セーレン株式会社(3569)
業績推移
詳細データ
事業プロファイル
人的資本
直近の外部環境への対応
競合・類似企業
競合・類似企業
AI事業分析
成長の質
★★★★★
4年CAGR12.8%、直近売上12.5%増と堅調な成長。営業利益率も9.9%から11.2%へ改善しており、収益性の伴った有機的な成長が確認できる。
財務健全性
★★★★★
懸念なし
経営品質
★★★★★
財務数値は経営陣の掲げる「高収益モデル転換」を裏付ける好調な実績を示している。ただし、リスク要因の分析において外部環境への依存度が高く、内部課題への深掘りが不足している印象。
競争優位(モート)
独自技術/複合持続性:中
繊維加工技術と一貫生産体制による小ロット・短納期対応が強み。ただし、石油由来製品への依存や技術革新の遅れリスクがあり、優位性の維持には継続的なイノベーションが不可欠。
✦ 主要な強み
- 自己資本比率72.2%と極めて健全な財務基盤を有し、財務リスクが低い。
- 営業CF/純利益が148%と高く、利益の質(キャッシュコンバージョン)が極めて高い。
- 4年間の売上CAGRが12.8%と、安定的かつ高い成長軌道を維持している。
⚠ 主要な懸念
- 原材料価格高騰やエネルギーコスト増が収益性を圧迫する構造的要因が残存している。
- 石油由来製品への代替需要の懸念があり、事業ポートフォリオの多角化が急務。
- 技術革新の遅れが競争力低下のリスクとして明示されており、R&D投資の継続性が問われる。
▼ 構造的リスク
- 石油化学原料への依存度が高く、原油価格変動やカーボンプライシング導入によるコスト増が収益を直撃する構造。

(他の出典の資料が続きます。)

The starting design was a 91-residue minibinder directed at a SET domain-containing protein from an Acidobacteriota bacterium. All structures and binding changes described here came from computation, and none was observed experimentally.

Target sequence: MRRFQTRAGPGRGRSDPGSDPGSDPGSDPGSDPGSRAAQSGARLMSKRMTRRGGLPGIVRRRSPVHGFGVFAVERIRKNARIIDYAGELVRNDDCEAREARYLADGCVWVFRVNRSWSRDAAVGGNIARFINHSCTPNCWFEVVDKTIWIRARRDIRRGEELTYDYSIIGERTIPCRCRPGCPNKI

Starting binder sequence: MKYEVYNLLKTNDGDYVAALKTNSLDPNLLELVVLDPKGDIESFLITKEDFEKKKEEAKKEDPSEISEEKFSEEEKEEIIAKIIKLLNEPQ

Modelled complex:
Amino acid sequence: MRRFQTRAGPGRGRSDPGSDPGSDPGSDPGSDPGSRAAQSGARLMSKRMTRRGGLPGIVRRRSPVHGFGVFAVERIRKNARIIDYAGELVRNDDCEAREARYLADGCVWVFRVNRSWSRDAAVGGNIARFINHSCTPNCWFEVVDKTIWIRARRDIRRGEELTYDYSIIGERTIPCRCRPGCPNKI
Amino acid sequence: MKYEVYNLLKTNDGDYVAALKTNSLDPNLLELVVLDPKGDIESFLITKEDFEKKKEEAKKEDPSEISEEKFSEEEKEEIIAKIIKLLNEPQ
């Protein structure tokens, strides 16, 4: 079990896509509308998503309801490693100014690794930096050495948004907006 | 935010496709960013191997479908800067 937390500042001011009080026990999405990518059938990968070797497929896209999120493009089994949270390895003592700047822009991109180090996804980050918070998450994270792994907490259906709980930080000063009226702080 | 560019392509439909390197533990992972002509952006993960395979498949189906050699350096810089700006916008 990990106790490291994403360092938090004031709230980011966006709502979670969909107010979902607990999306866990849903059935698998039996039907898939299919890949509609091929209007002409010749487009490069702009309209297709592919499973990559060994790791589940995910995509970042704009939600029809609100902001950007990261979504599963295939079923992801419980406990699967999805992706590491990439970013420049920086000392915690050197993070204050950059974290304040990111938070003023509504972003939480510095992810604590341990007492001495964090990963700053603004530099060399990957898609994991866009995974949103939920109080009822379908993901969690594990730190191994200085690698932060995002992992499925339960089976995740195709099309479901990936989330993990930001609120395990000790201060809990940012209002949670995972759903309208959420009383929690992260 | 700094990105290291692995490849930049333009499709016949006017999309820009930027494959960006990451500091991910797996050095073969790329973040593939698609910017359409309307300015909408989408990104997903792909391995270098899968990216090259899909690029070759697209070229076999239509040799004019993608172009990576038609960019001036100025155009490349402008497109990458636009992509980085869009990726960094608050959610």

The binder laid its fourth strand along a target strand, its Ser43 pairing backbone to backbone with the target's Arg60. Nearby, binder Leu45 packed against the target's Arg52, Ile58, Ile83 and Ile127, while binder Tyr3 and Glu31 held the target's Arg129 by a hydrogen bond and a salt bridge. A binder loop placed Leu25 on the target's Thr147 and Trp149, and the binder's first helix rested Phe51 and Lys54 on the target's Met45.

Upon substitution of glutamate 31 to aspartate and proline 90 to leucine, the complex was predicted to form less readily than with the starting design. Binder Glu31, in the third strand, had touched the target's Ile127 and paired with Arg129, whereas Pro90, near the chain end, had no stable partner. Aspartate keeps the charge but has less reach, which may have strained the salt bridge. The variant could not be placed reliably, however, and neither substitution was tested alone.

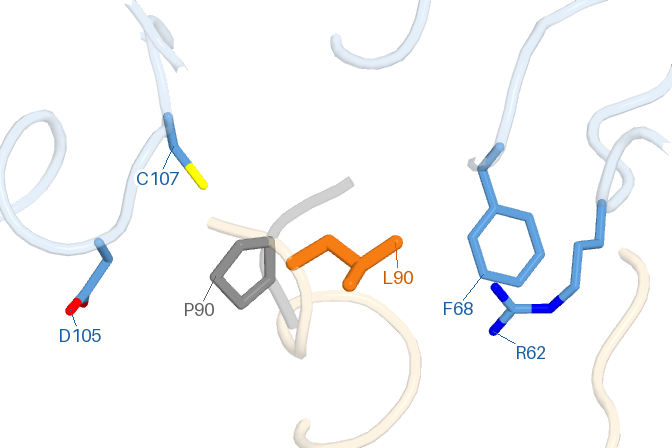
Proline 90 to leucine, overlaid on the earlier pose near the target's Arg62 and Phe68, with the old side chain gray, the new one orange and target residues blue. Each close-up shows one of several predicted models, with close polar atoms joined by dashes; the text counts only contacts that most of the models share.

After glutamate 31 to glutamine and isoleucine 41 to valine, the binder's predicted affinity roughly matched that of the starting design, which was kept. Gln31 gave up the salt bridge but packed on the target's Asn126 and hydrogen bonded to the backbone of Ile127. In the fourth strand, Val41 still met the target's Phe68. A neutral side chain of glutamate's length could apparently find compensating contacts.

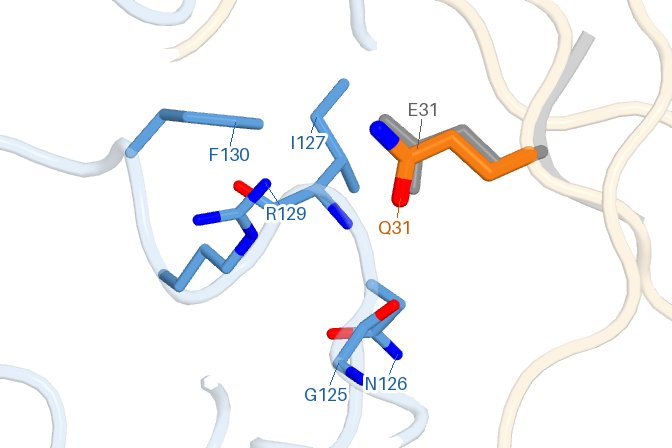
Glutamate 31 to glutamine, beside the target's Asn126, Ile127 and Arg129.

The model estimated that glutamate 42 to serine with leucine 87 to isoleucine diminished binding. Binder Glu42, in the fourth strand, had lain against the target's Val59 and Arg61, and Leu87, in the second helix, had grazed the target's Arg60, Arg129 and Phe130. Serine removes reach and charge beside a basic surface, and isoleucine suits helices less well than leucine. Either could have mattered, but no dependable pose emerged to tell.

- 繊維・素材業界全体としてのサステナビリティ規制強化に対する対応遅れが、市場シェア喪失の要因となり得る。
- 地政学リスクや米国の経済政策変動が、グローバル展開におけるサプライチェーンや需要に不確実性をもたらす。
↗ 改善条件
- カーボンプライシングや原材料高騰への対応として、高機能素材への価格転嫁または非石油系素材へのシフトが実現すれば、収益性が回復する。
- 技術革新の遅れを解消し、炭素繊維やエンプラ繊維など高付加価値分野での新製品開発が成功すれば、競争優位性が再構築される。
- 地政学リスクを分散させるため、地域別サプライチェーンの再編や国内生産体制の強化が実現すれば、事業安定性が向上する。
経営姿勢
責任転嫁傾向:中程度
原材料価格高騰や地政学リスクを課題として挙げるが、それらへの具体的な社内対策(コスト削減や価格転嫁の具体策)よりも外部要因への言及が目立つ。
言行一致チェック
高収益モデルへの転換と収益性改善
一致営業利益率が9.9%から11.2%へ改善し、純利益も63億円から139億円へ倍増。CF品質も148%と高い。
IT化・ビジネスモデル転換・非繊維化
不明売上高は継続的に増加しているが、具体的な非繊維化による収益構造の変化を示す数値は不明。